Não é compreensível – e este é o ponto central desse artigo – que essa memória se esvaia com a perda de bens edificados e que são patrimônios da história da cidade e, sobretudo, representam as tradições acadêmicas, a formação de gerações. E que isso se faça por responsabilidade de quem deveria ensinar a preservá-las e esquece sua trajetória: a Universidade.
O que me incomoda, e julgo que tenha alguma autoridade para falar do assunto, e por isso venho a público declarar inconformismo e esperar que se reverta, é que os governos e a sociedade deixem de ostentar um dos símbolos da primeira Universidade do Brasil assim tomada conforme o conceito dos primeiros anos de 1900 e consintam com o abandono do prédio da Faculdade de Direito do Amazonas, na Praça do Torquato Tapajós, ao qual a galhofa de alguns resolveu timbrar de “jaqueira”, mas que abrigou a formação profissional de centenas de homens e mulheres que honram as letras jurídicas.

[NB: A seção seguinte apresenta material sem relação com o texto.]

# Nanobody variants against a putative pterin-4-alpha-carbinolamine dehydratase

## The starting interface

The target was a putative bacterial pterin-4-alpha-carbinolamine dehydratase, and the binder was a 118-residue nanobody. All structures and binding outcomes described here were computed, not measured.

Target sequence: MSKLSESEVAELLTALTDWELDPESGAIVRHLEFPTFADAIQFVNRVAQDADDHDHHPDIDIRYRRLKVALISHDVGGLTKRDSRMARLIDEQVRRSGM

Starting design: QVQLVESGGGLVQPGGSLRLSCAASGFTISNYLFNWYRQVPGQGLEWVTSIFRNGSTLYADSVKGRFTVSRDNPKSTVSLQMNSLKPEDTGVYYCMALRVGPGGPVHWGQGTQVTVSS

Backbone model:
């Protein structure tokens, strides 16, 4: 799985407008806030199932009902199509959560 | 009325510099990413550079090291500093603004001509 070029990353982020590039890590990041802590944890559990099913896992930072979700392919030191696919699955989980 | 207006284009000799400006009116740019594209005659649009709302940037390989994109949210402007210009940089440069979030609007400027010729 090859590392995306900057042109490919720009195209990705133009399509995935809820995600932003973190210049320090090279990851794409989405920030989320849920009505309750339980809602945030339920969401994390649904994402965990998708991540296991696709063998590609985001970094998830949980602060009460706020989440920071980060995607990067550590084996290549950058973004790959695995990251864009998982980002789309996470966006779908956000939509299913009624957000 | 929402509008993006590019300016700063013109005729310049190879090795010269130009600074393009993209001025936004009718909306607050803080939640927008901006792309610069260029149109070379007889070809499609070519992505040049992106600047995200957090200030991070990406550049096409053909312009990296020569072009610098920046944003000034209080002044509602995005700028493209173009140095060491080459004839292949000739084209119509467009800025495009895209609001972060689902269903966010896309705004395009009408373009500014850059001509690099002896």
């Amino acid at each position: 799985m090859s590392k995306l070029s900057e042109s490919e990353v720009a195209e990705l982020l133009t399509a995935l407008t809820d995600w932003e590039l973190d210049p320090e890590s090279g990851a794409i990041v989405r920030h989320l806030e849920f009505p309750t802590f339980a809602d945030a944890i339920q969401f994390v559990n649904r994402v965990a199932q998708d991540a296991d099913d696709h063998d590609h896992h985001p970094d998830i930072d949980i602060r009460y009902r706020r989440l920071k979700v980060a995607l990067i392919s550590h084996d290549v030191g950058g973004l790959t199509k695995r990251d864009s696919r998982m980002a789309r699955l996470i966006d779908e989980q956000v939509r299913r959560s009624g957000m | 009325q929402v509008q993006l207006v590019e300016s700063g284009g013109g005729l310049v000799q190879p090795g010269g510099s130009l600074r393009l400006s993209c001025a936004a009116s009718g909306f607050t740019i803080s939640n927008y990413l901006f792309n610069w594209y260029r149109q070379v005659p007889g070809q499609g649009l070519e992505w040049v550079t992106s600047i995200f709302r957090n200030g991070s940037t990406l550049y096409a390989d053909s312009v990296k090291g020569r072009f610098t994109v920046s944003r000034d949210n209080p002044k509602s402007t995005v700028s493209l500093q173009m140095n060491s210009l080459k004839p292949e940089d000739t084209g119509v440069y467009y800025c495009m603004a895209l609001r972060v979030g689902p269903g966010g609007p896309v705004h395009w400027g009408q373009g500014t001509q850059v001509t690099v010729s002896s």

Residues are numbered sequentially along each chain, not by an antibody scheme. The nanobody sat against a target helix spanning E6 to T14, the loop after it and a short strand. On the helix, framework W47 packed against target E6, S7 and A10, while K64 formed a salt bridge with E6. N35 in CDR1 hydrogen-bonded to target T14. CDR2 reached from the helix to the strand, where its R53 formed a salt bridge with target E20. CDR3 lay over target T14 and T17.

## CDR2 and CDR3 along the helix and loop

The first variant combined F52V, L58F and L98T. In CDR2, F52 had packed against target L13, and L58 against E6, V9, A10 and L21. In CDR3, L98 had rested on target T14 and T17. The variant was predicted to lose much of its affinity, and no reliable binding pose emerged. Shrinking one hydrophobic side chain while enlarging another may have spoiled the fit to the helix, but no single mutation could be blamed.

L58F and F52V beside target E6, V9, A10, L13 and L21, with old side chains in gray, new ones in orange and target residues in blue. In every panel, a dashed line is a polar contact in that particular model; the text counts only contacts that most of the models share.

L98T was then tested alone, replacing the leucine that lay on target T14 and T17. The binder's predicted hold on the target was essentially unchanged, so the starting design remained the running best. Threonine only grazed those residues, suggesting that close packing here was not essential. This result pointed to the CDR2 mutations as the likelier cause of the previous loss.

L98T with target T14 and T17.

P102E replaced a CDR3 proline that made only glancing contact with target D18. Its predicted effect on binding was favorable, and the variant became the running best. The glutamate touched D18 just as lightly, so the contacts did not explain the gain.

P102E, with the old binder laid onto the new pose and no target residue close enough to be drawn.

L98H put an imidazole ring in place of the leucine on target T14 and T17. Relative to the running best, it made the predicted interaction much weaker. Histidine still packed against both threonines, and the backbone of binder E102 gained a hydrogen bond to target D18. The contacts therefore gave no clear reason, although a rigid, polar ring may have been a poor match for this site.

Explico: em razão de decreto presidencial n. 11.929, de 26 de fevereiro de 2024, dito para democratização de imóveis do patrimônio da União, a Universidade Federal do Amazonas foi levada a escolher quais prédios antigos iriam permanecer sob seu poder e uso. Nesse caso, tem-se notícia por fonte fidedigna de que a UFAM teria “desistido” do prédio da Faculdade de Direito, o qual, por essa razão, está sujeito à demolição, ao uso de menor valia por entidade nem sempre qualificada, ou a se tornar moradia popular, que são os objetivos do decreto.
Essa mesma Universidade já deixou escapar de suas mãos e se encontram em estado de abandono outros dois prédios que também são símbolo de sua história: as escolas “Saldanha Marinho” e “Nilo Peçanha”, nos quais os idealistas da Universidade Livre de Manáos depositaram energias e esperanças de edificarem uma sociedade igualitária, promotora do desenvolvimento social e econômica.

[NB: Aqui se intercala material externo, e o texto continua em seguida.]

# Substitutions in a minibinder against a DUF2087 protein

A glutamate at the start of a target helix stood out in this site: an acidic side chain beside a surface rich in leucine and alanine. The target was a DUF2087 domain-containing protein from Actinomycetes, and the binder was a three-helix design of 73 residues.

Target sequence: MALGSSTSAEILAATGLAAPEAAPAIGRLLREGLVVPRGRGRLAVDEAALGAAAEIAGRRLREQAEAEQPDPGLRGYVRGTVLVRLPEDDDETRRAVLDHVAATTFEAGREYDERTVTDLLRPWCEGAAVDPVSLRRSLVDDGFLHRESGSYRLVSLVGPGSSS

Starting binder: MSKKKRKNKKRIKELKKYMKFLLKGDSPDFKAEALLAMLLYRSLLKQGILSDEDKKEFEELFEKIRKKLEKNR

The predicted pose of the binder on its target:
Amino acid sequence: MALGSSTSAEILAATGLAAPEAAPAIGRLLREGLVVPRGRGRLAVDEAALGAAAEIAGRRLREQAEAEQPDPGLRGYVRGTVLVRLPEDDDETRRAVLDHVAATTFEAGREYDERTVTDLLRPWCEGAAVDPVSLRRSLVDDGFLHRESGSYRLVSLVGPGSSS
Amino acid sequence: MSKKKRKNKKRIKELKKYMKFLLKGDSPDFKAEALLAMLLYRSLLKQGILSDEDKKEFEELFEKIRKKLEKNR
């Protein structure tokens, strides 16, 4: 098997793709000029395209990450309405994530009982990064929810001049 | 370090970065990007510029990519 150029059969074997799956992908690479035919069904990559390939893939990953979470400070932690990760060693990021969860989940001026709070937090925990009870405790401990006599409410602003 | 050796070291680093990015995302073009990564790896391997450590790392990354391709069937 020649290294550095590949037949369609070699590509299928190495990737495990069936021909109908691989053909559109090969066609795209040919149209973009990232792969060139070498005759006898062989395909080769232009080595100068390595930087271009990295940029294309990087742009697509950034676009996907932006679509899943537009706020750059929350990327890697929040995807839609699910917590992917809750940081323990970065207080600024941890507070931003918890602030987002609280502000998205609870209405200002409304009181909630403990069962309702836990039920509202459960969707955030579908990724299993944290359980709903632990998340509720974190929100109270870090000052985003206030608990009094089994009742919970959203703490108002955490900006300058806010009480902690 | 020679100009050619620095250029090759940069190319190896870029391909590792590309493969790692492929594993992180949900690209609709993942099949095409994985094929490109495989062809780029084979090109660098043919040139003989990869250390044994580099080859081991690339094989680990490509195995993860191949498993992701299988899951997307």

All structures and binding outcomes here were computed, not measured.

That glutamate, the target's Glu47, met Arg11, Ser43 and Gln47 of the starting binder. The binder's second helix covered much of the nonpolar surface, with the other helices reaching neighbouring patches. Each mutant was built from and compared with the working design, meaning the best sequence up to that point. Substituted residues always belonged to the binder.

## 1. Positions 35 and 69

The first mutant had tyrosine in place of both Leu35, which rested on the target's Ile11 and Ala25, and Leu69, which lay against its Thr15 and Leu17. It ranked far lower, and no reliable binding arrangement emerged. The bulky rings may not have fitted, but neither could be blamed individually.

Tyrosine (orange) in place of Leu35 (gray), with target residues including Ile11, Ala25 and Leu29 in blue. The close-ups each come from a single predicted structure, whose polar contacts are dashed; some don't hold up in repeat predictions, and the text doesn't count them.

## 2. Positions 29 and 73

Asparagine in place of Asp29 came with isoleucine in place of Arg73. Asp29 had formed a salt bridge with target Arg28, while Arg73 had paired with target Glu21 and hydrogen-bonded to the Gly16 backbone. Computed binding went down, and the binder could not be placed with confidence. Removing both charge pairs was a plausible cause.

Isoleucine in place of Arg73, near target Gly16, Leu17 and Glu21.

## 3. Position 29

Até onde iremos com esse tratamento desalentador para a nossa geração e criminoso com as futuras gerações que não terão o direito de conhecer um exemplar sequer da memória urbana do que tanto se fala como período áureo da cidade. Um só dos prédios que foram alicerce da antiga Universidade de Manáos.

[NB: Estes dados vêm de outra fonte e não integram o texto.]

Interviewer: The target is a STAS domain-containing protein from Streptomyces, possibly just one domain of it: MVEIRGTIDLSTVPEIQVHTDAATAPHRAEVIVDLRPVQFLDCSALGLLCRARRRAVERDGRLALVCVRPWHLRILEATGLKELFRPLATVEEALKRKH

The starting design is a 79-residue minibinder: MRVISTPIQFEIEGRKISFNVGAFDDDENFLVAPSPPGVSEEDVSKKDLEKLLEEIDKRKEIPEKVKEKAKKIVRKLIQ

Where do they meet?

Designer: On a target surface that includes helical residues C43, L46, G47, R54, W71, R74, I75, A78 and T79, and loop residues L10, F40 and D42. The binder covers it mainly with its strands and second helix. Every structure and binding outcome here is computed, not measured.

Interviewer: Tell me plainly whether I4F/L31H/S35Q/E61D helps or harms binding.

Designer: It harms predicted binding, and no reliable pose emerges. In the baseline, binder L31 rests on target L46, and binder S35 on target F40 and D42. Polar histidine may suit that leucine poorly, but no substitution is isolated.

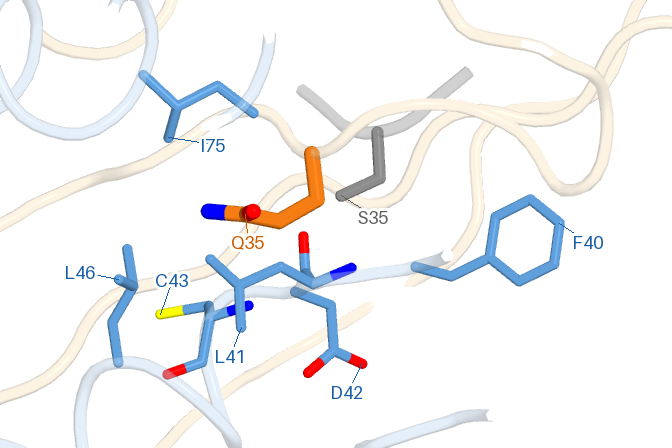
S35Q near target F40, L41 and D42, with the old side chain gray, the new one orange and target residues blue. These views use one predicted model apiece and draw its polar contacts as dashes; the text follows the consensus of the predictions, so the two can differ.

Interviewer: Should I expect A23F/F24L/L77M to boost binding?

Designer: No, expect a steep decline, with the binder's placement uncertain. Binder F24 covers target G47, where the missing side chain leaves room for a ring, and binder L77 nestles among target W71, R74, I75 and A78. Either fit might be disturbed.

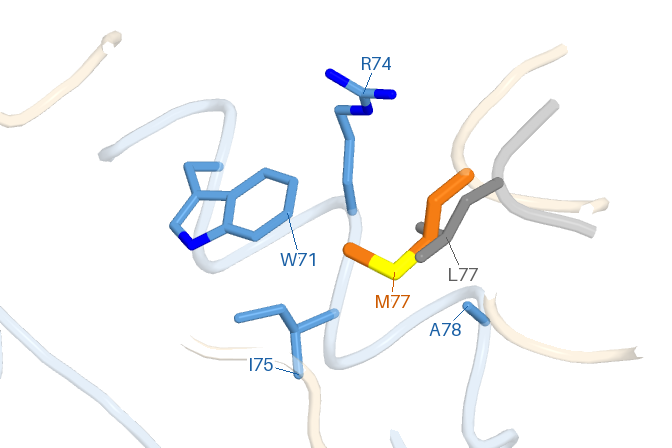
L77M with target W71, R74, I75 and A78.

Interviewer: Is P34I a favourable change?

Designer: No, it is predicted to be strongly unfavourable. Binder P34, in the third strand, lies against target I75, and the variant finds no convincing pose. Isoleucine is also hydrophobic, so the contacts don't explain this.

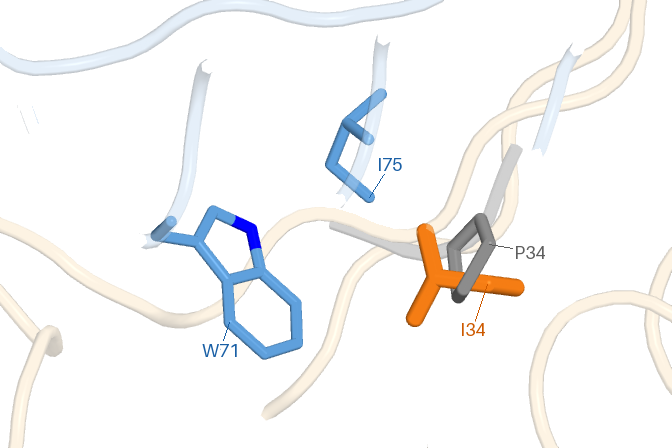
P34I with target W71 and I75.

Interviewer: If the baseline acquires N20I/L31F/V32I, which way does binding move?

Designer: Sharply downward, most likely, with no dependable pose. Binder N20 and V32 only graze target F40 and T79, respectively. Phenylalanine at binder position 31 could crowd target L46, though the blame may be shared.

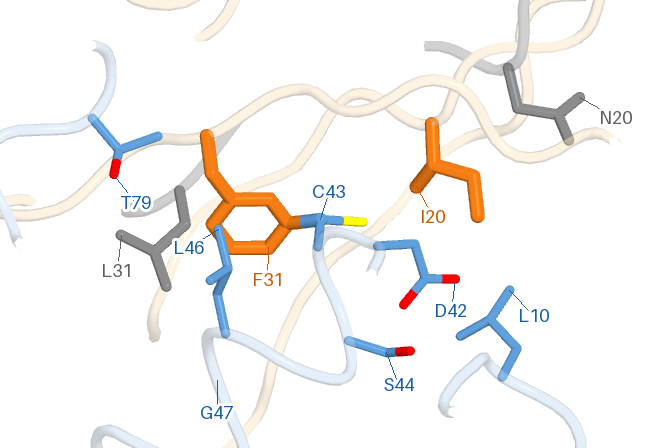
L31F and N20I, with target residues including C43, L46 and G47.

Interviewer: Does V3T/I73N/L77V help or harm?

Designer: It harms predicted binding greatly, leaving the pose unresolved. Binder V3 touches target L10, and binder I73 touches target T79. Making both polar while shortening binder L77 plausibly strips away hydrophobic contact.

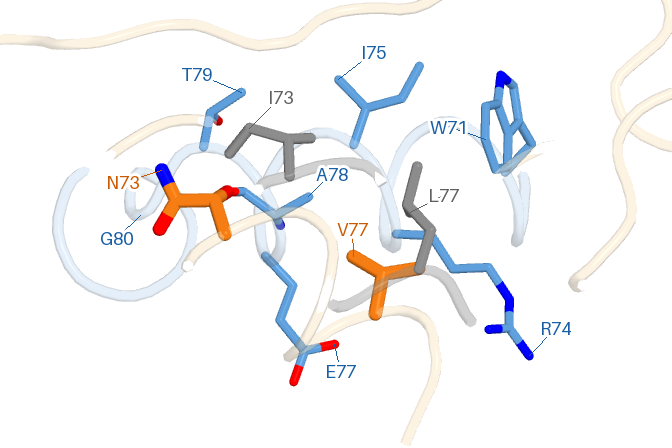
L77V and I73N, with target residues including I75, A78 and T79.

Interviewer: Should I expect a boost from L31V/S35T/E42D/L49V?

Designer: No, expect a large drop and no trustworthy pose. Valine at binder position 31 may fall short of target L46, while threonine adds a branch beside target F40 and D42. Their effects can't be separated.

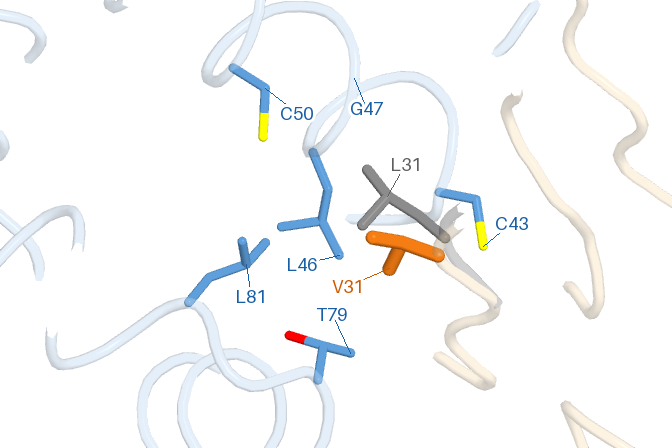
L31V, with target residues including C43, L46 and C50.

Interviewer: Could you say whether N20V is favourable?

Não basta que daqui a tempos sobrem nichos de florestas, águas nos rios e igarapés, alguns animais silvestres que são do que mais se diz cuidar nos últimos anos em defesa do direito das futuras gerações a um meio ambiente harmônico e equilibrado. É preciso que haja vida humana e memórias de suas passagens, mas, do jeito que vamos, nem os arqueólogos com avançados robôs lunáticos serão capazes de encontrar vestígios da Manaus que tivemos.
Hora, pois, de repormos as becas conquistadas na Praça dos Remédios e agirmos no salvamento do templo do qual nos orgulhamos ter servido ao nosso estudo e formação de cidadãos e cidadãs de bem.
E assim se esvai a memória que poderia ficar.